Insecurities come in all shape and sizes, and so do people. For me, I’ve been insecure about my weight since I was about 12. I was constantly struggling to feel pretty and accepted when society today only really embraced and advertised the “thin” girl. How is anyone supposed to keep with those standards? I’m sorry, but I am NOT a size 0 and I never will be. But today’s society is so two-faced!
They’re constantly telling us girls that even though we aren’t as skinny as the girls on the Victoria Secret runway that it’s okay because beauty isn’t about what size dress you wear but how big your heart is. Okay, fine then. But on the other hand, society is shaming those same models because they’re “too thin”. They look anorexic, unhealthy, etc.
Where is this idea that beauty is seen in all different sizes? Because if you’re telling me it’s not about my dress size but more about the size of my heart, then you, my friend, don’t know what you’re talking about.

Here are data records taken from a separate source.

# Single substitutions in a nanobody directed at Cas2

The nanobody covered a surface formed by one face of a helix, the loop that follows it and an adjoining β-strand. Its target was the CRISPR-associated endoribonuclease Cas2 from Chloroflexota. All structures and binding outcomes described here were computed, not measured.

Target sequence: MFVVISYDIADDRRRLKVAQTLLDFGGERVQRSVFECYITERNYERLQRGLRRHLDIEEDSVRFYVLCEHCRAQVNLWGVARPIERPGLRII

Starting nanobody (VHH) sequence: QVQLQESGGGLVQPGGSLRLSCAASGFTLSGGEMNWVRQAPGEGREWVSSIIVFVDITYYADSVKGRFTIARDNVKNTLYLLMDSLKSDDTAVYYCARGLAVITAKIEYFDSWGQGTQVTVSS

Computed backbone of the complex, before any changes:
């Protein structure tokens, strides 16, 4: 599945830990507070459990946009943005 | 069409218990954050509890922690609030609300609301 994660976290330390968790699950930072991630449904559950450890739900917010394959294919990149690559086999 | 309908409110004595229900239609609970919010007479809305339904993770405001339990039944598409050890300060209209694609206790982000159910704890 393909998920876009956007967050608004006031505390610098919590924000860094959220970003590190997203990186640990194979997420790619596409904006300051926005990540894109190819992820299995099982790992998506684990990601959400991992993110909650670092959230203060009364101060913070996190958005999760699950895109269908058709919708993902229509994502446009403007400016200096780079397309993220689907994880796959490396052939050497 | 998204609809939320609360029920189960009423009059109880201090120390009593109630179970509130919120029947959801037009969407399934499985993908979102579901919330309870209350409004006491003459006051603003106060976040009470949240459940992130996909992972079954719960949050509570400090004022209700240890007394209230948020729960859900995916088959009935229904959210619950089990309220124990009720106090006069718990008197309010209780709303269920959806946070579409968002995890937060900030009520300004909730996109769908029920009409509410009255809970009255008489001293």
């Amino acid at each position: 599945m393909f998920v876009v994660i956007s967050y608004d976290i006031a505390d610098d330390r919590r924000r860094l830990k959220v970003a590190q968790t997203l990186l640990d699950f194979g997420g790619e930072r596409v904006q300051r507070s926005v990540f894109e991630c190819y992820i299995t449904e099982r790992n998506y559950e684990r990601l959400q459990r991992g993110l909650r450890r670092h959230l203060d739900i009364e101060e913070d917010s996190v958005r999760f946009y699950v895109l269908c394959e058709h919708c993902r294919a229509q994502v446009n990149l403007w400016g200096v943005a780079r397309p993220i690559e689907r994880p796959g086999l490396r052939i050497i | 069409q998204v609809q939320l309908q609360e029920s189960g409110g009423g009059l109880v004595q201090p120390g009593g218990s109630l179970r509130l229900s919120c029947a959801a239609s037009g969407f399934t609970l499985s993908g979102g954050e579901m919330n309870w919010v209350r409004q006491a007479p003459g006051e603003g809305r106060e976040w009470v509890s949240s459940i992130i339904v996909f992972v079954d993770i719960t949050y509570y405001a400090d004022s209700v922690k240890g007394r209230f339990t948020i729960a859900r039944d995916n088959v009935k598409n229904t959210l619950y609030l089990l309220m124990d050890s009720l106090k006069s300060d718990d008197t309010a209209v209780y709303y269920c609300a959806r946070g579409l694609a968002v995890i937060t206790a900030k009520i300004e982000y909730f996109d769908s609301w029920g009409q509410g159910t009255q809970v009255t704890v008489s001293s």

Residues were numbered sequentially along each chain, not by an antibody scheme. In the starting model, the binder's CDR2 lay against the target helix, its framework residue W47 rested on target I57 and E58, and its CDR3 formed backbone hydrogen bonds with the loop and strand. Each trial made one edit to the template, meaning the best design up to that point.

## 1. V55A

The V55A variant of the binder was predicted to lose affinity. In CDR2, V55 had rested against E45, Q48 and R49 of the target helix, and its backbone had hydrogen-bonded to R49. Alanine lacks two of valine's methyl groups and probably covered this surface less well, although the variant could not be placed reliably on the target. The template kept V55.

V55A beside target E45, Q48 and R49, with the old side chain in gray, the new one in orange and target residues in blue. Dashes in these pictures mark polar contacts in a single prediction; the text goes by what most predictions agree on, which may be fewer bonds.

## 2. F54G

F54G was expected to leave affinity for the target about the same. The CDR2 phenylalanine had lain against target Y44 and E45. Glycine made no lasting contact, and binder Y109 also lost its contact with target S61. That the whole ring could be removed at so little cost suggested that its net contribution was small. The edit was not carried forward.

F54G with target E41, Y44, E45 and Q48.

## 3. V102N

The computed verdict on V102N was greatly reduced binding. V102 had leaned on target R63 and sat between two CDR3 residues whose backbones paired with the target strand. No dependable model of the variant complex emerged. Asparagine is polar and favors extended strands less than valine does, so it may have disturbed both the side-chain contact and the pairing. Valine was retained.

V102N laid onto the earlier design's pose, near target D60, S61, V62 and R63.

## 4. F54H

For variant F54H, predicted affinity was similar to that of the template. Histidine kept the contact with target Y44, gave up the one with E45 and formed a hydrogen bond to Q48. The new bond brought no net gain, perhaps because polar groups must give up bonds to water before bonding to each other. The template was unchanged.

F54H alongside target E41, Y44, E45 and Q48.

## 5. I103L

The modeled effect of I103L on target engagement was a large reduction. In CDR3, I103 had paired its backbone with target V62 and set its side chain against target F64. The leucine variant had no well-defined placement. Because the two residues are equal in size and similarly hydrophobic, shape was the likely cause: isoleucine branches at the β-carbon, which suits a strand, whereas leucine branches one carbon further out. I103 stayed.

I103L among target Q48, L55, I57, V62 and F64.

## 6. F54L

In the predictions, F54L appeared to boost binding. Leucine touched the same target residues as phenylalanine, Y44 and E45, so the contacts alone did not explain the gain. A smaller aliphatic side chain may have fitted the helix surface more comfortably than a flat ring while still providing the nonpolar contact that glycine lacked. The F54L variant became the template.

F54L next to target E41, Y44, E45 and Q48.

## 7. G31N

I’ve ALWAYS struggled with how to cope with my insecurities. Whether you’re insecure about your weight, like me, or your acne (which I’ve also dealt with), the size of your legs, your athletic ability, the color of your hair, WHATEVER IT IS, how do we deal with it? Because let’s face it; we’ve read these posts before… the ones that talk to us about getting a new perspective, and facing our insecurities head on… blah, blah, blah. I feel better for about 5 minutes after I read them and then I go out, coming back to realize, “Wow, I looked HUGE in this outfit.” Everything I read goes in one ear and out the other.
So what makes this go away? How can I look in the mirror and finally be happy about what I see? Because quite honestly, I don’t like what I see half the time. I think about how I feel, my perspective on how I look, and I just get angry!
I think, “Why is my boyfriend with someone who looks this way?”, and whether or not everyone I hang out with and wonder if believes that I’m the “fat friend.”
Why does this matter so much to me? I’m honestly asking because I don’t have an answer! I don’t know what to do about my insecurities! I don’t know how to make the thoughts in my head line-up with the way I know I should think about myself.
All I can tell you is this:
- Take it one day at a time, remembering to breathe.
- Become someone you like, not someone you’re pretending to be.
- Realize what you want, not just what other people want from you.
- Push yourself out of your comfort zone.
- Focus on where your strengths are, not where you think you’re lacking.
I know that I can’t let my insecure thoughts take over my head, but a lot of times they do. I hate looking at pictures of myself because I always think my arms look too flabby, and my stomach looks too big. Other people think I’m crazy, but you know what? They aren’t fighting the same battle and honestly, I don’t want to hear it from them!
All I can do is control my thoughts. I can do this. My size doesn’t matter and I can be comfortable in my own skin and I will work hard to get there.